Household-level risk factors included the number of animal pens within a 100-metre radius of the main house structure and distance to nearest animal pens [36, 37]. Cluster-level risk factors included distance to index households and elevation difference with index households [20, 23, 24]. Neighbourhood-level risk factors included distance to the main road and distance to streams [19, 23]. If the distance between the index and secondary households was more than 300 metres, coordinates were manually cross-referenced and re-mapped by the field team when necessary. Elevation differences were generated by taking the difference in elevation as recorded by GPS devices from each secondary household and its corresponding index household. Missing elevation coordinates were extracted from the DEM. Animal pens were manually digitized in ArcGIS and were defined as enclosed, dark- or light-brown, oblong, circular, or rectangular roofless structures of any size within a 100-metre radius of the main house structure.
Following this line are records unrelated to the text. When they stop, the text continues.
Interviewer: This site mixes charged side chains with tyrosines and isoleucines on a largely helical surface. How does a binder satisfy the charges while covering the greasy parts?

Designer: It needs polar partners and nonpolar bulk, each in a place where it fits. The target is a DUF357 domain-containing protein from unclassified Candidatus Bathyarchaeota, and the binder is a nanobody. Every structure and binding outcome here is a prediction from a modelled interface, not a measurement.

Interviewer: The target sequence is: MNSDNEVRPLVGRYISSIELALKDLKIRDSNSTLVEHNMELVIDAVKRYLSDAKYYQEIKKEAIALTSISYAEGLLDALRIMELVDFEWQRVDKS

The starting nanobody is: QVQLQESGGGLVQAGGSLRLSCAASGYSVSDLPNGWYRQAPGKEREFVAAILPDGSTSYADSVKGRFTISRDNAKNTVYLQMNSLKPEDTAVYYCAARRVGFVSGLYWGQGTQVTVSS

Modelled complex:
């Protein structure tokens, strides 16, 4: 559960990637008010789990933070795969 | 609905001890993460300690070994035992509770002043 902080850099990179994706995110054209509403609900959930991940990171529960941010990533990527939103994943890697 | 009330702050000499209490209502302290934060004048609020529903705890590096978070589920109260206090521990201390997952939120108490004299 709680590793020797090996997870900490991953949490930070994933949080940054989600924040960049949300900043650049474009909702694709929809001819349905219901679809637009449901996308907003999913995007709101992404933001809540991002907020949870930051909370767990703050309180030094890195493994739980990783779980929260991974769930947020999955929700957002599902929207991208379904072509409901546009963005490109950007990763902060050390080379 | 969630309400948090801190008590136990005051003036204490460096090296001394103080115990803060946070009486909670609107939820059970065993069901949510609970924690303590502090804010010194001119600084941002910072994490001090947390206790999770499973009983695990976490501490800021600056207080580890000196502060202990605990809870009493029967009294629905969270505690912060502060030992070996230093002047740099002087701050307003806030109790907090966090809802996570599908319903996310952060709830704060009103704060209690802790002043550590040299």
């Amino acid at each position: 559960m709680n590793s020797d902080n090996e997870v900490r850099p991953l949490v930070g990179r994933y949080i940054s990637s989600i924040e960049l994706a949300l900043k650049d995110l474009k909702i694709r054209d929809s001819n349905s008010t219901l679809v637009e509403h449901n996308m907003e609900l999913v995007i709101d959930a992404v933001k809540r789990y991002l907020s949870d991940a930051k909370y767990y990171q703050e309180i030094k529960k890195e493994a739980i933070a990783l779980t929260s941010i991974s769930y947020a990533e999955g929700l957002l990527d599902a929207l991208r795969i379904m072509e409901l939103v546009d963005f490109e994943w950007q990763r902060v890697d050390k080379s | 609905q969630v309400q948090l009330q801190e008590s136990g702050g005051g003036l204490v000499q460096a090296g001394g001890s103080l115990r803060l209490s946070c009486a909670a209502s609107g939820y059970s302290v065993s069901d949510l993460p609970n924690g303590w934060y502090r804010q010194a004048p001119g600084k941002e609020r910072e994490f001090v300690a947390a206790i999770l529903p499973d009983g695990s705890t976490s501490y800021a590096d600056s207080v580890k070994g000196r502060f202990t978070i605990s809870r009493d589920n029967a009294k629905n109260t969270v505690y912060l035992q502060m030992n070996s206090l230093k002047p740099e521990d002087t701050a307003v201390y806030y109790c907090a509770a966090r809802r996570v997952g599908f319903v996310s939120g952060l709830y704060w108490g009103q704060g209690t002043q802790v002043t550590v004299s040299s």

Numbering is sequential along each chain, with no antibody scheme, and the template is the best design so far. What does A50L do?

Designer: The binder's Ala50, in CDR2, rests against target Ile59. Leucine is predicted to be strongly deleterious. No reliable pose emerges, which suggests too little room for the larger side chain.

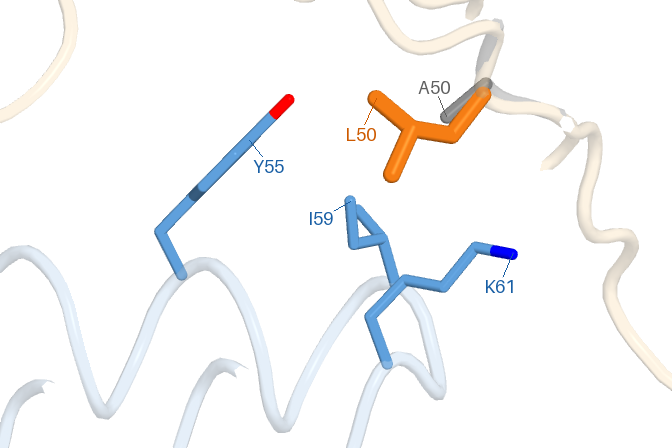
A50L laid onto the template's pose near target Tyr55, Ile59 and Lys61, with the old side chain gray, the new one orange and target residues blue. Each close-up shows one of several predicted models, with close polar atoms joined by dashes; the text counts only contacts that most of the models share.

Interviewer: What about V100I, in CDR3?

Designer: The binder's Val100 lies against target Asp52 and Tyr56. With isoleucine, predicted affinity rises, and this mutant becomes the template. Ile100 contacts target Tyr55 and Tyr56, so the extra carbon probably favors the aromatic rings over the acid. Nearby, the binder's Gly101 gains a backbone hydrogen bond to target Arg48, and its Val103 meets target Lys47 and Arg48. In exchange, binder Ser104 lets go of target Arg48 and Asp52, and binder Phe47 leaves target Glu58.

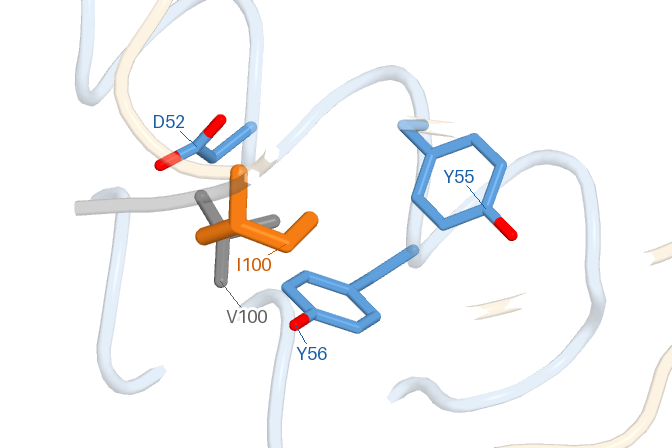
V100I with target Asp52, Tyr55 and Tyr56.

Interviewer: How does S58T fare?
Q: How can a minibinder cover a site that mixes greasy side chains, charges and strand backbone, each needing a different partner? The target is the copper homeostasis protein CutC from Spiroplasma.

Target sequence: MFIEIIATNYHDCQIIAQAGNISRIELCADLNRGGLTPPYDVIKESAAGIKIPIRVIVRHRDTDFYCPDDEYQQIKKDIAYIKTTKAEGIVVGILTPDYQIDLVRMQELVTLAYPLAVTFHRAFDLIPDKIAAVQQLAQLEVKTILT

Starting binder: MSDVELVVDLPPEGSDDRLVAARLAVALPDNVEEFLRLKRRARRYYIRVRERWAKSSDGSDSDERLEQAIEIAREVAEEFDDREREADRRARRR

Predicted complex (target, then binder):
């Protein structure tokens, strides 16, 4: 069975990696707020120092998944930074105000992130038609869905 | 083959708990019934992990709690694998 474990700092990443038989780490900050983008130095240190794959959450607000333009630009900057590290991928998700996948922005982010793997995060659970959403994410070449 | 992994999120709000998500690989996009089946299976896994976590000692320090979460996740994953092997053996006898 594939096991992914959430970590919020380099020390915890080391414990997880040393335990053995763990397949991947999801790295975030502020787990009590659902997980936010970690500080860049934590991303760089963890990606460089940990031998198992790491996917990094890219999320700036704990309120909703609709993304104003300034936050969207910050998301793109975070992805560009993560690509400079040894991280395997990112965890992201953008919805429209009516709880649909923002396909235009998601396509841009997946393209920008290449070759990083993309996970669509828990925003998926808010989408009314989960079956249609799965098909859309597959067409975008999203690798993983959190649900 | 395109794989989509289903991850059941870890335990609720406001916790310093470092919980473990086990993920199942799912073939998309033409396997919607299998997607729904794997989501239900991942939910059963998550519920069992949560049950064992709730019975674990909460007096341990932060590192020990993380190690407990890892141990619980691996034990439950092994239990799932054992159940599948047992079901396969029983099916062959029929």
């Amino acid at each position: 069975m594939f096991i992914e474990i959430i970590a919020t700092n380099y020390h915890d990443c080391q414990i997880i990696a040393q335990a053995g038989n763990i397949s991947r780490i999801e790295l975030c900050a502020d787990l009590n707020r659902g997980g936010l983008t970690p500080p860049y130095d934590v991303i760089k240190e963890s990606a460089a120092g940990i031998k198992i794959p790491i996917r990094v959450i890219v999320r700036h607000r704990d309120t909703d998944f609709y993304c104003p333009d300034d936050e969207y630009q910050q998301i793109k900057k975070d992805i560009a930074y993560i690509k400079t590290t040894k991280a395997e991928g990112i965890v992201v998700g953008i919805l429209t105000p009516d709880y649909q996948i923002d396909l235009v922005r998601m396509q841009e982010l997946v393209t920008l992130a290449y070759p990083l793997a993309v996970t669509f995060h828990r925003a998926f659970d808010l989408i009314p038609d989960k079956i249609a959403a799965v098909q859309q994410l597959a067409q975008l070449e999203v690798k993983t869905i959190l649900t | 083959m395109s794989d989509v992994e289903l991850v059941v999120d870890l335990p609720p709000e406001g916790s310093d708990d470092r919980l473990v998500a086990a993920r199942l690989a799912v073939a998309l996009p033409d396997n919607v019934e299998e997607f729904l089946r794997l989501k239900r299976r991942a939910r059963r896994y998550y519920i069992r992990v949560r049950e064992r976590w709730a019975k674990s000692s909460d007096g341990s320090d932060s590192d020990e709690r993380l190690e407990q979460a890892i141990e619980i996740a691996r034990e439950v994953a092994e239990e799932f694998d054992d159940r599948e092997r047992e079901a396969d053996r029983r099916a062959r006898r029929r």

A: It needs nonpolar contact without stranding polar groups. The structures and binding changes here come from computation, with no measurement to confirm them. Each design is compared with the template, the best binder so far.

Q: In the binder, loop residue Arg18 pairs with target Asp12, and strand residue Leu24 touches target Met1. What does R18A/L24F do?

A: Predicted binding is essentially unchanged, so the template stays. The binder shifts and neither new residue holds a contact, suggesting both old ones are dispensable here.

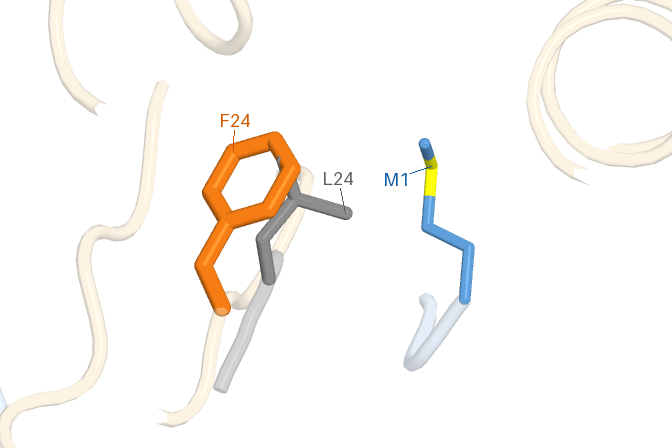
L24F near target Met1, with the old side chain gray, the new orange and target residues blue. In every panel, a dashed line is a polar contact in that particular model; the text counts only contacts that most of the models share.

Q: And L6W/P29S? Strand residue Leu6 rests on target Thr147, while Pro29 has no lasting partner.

Animal pens that were visually problematic to identify in ArcGIS were cross-referenced with Google Earth Images captured in 2017. From the individual stream order distances, the closest stream to the secondary household was identified. All risk factors generated using ArcGIS were imported into STATA 14.2 for statistical analyses. Fig. 1 illustrates secondary households within the 140- and 250-metre screening radius of the positive index household and the proximity of animal pens and streams.
Statistical analysis
The chi-square test for proportions and Wilcoxon rank-sum for means were used to compare household descriptive variables between index and secondary households, as well as secondary households with and without parasitaemic individuals. The analysis was restricted to all participants in secondary households who provided consent, completed the survey, and had RDT or PCR results. Generalized linear models with inference based on generalized estimating equations (GEE) were used to estimate the cross-sectional population average effect for the difference in odds of a positive vs. negative secondary households for each environmental risk factor. The GEE model was chosen for its ability to account for the clustering of secondary households around the index household and to more accurately estimate standard errors. The outcome was a binary variable, distinguishing secondary households with parasitaemic individuals and those without. The household-, cluster-, and neighbourhood-level environmental risk factors were assessed for collinearity using variance inflation factor values. Variables included in the model were: distance to index household (per 50 metres), distance to main road (per 50 metres), elevation difference with index household (per 10 metres), number of animal pens within 100 metres, presence of animal pen (yes vs. no), season, and a categorical variable identifying nearest streams order 1 through 5. Model fit was evaluated using the Hosmer-Lemeshow goodness of fit test and significance was evaluated at a p-value of 0.05.